27. Jul 2021Android

Basic layouts in Android applications

Every user interface element on the device screen has some relative position to its surroundings. To position our views we use ViewGroups and their combinations. Read about the most used ViewGroups used to develop user interface for Android apps.

Tomáš ParonaiAndroid Developer

Linear Layout

LinearLayout is one of the most used ViewGroups. This container places views next to each other vertically or horizontally. The orientation must be defined by attribute android:orientation and it can be vertical or horizontal.

illustration of Liner Layout

Relative Layout

RelativeLayout places views relative to each other or the parent itself. For example, we can define that the title is below the image and it is aligned right to the parent. When should you use RelativeLayout? If we had more LinearLayouts nested in each other, we could recreate the same layout composition by using only one RelativeLayout.

illustration of Relative Layout

Constraint Layout

ConstraintLayout is similar to RelativeLayout. All its content has to have some position related to its siblings or to the parent itself. With the help of ConstraintLayout, we can define complex user interfaces without the usage of more nested ViewGroups. Besides flat view hierarchy definition, this ViewGroup is flexible enough to cover all screen sizes.

illustration of Constraint Layout

Motion Layout

MotionLayout is an extension of ConstraintLayout. With help of the MotionLayout, you can define view animations on the screen. Do you want a TextView to slide from the bottom of the screen to the middle on a button click? No problem, you just need to define starting and end position relationships of the TextView. Starting the animation can be embedded to a button directly or you can start it from your code. There is no need to create animation variables and do calculations in your code. MotionLayout handles all these on its own.

Frame Layout

FrameLayout is the simplest ViewGroup. It does not have any special power like RelativeLayout or ConstraintLayout. It places its content on top of each other.

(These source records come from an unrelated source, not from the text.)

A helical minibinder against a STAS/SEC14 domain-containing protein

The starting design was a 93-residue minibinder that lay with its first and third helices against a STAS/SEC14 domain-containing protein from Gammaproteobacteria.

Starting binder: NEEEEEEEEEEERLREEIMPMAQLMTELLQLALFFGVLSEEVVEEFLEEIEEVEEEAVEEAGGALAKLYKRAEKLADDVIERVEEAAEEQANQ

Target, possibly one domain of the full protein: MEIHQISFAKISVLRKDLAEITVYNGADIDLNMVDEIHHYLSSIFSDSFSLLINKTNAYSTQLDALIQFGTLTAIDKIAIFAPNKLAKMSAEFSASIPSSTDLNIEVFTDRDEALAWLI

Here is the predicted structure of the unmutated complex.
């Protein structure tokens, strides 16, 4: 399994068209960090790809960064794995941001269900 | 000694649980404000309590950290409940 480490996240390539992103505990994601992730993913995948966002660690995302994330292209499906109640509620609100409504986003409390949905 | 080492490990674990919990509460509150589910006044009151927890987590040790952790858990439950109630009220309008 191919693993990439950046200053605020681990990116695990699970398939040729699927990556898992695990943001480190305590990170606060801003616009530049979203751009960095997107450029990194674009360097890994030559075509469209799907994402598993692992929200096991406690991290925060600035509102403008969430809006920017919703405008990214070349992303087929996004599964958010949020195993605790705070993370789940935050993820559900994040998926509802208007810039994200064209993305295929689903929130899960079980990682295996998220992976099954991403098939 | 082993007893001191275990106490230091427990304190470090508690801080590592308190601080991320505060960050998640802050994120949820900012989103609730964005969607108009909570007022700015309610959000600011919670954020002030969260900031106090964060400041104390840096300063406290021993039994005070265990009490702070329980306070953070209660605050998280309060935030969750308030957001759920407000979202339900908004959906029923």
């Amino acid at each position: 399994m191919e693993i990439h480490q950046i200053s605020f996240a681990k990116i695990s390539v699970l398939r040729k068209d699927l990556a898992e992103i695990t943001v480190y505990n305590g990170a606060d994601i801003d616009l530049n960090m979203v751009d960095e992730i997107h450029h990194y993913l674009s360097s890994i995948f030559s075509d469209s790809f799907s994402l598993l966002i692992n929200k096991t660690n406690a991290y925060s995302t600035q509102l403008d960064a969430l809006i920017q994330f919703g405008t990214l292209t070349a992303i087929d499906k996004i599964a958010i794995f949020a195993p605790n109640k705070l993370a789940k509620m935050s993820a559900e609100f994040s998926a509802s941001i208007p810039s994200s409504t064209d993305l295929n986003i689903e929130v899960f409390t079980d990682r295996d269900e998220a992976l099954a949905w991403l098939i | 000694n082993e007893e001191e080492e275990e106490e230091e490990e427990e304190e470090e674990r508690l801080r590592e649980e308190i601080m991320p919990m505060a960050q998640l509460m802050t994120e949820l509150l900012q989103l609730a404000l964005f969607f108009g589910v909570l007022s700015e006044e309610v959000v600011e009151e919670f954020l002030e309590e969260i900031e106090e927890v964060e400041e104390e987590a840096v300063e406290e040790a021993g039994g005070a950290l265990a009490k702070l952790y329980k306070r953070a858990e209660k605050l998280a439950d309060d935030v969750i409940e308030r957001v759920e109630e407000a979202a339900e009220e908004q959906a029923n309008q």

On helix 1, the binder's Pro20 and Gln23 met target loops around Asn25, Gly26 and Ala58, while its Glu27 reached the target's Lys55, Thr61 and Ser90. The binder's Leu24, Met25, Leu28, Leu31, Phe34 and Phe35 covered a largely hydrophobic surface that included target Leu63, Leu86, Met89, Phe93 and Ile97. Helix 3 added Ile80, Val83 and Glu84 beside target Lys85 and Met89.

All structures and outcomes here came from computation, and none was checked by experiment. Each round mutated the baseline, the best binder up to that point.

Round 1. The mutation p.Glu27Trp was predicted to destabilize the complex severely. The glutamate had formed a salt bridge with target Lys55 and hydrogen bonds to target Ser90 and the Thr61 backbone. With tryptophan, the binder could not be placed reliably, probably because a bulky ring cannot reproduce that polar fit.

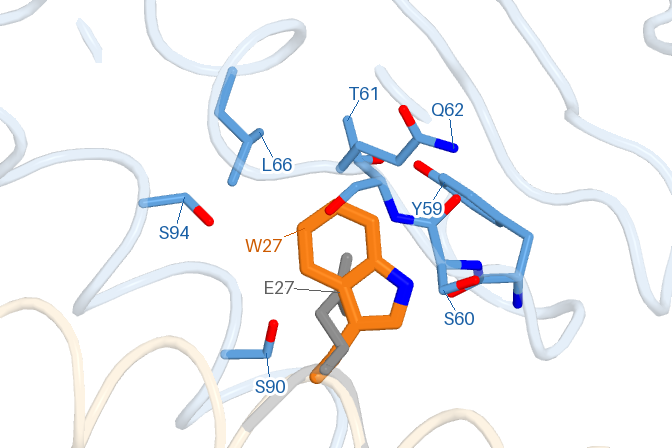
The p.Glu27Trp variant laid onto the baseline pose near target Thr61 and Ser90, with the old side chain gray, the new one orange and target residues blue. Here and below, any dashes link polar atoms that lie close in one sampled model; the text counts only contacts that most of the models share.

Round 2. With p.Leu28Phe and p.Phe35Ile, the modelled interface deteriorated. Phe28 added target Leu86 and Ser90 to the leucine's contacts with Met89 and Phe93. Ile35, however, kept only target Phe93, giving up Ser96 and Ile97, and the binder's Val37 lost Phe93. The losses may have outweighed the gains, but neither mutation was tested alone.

illustration of Frame Layout

ScrollView

If you have a defined layout that takes up more space than you can display on your screen, you can nest it in a ScrollView which then makes it scrollable.

WebView

WebView is a special ViewGroup, in which you do not define standard Android UI elements, but instead, you load a URL. Do you want to display Google in your app, you just need to load it in your code webview.loadUrl("www.google.com").

illustration of WebView

ListView

ListView with its content positioning may look like LinearLayout. If we would place more content in a LinearLayout than we can draw on the screen, we could not scroll to it. However you can put the LinearLayout inside a ScrollView which would enable us to scroll the content, but if you have dynamic content it can be a lot of work to inflate and put those views inside a LinearLayout. For this purpose, we have an interface called Adapter. This interface is used by a ListView. Inflating views inside a ListView is already done by the Adapter, Android SDK developers already took care of that.

illustration of List View

RecyclerView

RecyclerView is almost the same as ListView. One of the major differences is performance. If you would use a ListView to display 100 users, then all of the 100 users would be drawn. Even those which are not visible on screen yet. For each view displaying a user, there is a memory being allocated and CPU calculations done to measure the views. When using large sets of data, the necessity of this heavy resource is visible for the user during app usage. RecyclerView only inflates and draws as many views as it can fit on the screen. If you start scrolling, it will reuse already created views with new data (hence the name RecyclerView).